A single figure is the whole answer: the number of lines in the entries that contain "best".

++++++++++

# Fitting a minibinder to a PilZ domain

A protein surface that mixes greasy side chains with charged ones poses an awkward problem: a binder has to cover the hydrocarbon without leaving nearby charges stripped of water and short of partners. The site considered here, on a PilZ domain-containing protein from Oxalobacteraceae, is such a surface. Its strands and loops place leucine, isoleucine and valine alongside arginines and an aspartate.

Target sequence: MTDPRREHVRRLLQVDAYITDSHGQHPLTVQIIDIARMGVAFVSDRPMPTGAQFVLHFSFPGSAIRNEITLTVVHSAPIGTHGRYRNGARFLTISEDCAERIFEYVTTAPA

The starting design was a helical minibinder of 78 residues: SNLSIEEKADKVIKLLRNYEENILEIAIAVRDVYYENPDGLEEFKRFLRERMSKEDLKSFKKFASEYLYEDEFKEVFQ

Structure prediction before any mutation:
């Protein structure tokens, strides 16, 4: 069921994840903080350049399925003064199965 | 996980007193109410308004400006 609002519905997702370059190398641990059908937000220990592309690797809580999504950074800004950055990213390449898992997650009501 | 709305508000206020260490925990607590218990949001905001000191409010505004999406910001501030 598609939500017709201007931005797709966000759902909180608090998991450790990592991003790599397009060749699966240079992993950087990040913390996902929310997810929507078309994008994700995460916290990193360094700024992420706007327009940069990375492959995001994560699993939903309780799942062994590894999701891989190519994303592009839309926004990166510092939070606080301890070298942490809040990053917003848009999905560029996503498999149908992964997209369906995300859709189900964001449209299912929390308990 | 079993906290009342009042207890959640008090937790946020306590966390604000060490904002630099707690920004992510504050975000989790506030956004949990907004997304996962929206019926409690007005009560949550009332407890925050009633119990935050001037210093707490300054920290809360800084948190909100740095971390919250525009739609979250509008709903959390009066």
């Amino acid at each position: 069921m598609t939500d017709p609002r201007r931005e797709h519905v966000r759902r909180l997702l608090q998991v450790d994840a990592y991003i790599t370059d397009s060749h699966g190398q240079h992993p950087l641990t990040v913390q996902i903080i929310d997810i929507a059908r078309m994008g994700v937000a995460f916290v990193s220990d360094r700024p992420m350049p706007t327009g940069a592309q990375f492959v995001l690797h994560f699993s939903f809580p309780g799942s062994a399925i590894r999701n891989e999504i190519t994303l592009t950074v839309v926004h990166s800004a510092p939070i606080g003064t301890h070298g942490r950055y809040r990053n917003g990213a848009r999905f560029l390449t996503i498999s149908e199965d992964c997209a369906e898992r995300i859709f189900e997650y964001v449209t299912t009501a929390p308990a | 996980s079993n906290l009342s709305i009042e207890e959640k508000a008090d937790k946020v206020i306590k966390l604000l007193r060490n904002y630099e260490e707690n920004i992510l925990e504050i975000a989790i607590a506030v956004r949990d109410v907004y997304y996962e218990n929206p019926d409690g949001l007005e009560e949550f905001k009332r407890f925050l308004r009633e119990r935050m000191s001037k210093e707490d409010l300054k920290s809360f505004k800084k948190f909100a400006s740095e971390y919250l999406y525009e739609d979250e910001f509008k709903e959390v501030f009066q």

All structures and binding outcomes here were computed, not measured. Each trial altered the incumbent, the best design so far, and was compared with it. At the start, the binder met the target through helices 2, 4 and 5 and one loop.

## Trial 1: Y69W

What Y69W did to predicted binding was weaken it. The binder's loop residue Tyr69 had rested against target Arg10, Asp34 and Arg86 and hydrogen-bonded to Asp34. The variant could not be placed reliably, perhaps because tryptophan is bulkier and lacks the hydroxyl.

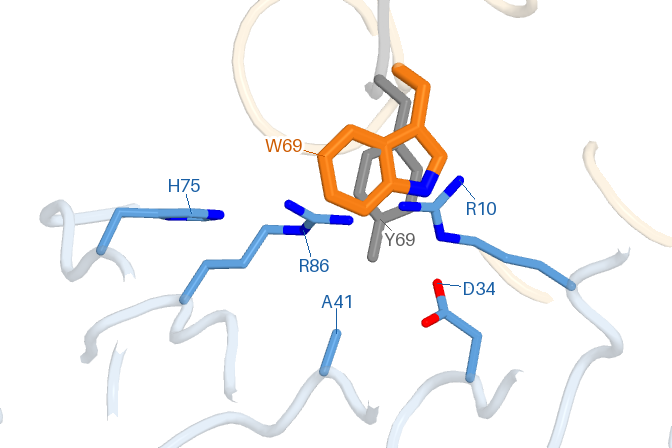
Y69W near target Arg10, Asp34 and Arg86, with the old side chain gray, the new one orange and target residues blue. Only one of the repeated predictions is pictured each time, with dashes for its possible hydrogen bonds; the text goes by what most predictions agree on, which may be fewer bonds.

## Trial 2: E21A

++++++++++

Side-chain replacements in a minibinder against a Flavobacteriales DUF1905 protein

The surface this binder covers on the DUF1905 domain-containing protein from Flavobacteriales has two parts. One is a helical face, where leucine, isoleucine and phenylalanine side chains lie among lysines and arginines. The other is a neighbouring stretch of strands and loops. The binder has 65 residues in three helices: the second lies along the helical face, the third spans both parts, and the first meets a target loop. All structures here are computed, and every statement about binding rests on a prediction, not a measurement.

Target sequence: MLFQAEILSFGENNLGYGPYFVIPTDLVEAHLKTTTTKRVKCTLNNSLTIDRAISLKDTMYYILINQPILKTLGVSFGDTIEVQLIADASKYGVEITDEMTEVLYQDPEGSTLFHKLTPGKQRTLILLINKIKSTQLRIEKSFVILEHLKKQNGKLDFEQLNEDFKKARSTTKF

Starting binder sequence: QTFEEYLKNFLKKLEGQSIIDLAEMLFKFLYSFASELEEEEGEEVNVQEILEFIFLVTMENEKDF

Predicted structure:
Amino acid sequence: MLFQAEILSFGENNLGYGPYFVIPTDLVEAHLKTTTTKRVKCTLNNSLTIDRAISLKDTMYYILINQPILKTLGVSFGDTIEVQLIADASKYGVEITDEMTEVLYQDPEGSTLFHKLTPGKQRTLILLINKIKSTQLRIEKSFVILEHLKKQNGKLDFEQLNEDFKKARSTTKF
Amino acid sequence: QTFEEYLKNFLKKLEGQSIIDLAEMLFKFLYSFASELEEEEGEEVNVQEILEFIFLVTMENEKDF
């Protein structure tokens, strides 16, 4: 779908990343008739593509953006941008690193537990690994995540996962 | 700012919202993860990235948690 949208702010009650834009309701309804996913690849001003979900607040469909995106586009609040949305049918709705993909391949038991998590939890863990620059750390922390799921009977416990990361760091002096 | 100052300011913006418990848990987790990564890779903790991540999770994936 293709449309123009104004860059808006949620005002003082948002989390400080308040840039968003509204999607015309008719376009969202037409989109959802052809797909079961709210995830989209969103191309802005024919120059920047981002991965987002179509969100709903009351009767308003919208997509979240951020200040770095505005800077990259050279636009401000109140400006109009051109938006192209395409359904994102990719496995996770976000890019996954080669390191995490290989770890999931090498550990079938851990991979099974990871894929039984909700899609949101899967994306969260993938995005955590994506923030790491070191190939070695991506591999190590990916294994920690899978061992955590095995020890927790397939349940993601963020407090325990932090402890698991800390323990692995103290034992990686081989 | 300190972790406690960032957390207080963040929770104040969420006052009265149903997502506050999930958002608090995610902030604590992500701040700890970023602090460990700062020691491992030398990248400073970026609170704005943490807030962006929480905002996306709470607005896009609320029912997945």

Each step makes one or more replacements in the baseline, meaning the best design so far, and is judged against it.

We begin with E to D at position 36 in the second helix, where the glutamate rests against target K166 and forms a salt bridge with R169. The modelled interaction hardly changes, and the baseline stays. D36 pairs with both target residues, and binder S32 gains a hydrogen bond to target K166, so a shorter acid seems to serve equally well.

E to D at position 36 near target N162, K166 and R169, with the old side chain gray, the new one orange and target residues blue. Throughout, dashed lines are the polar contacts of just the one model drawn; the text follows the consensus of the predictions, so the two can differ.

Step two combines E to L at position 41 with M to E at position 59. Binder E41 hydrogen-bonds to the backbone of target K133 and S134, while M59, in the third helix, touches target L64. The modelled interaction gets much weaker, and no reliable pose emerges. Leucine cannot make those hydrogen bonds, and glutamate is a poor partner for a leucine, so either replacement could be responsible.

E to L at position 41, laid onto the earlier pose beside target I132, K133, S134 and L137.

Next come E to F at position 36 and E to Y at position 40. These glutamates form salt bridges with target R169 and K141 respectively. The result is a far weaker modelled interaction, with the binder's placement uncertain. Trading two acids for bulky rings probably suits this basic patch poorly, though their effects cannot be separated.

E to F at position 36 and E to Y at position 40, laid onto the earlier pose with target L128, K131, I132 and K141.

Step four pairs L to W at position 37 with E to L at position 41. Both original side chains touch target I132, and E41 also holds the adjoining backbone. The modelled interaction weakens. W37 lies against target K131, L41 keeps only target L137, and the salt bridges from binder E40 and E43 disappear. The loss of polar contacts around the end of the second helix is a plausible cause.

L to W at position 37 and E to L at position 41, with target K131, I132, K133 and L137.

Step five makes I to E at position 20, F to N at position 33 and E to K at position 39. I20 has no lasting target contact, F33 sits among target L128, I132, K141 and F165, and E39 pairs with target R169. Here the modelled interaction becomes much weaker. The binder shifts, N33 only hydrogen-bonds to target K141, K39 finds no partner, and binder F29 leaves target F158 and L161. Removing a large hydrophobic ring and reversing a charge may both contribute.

++++++++++

Exercise result: 2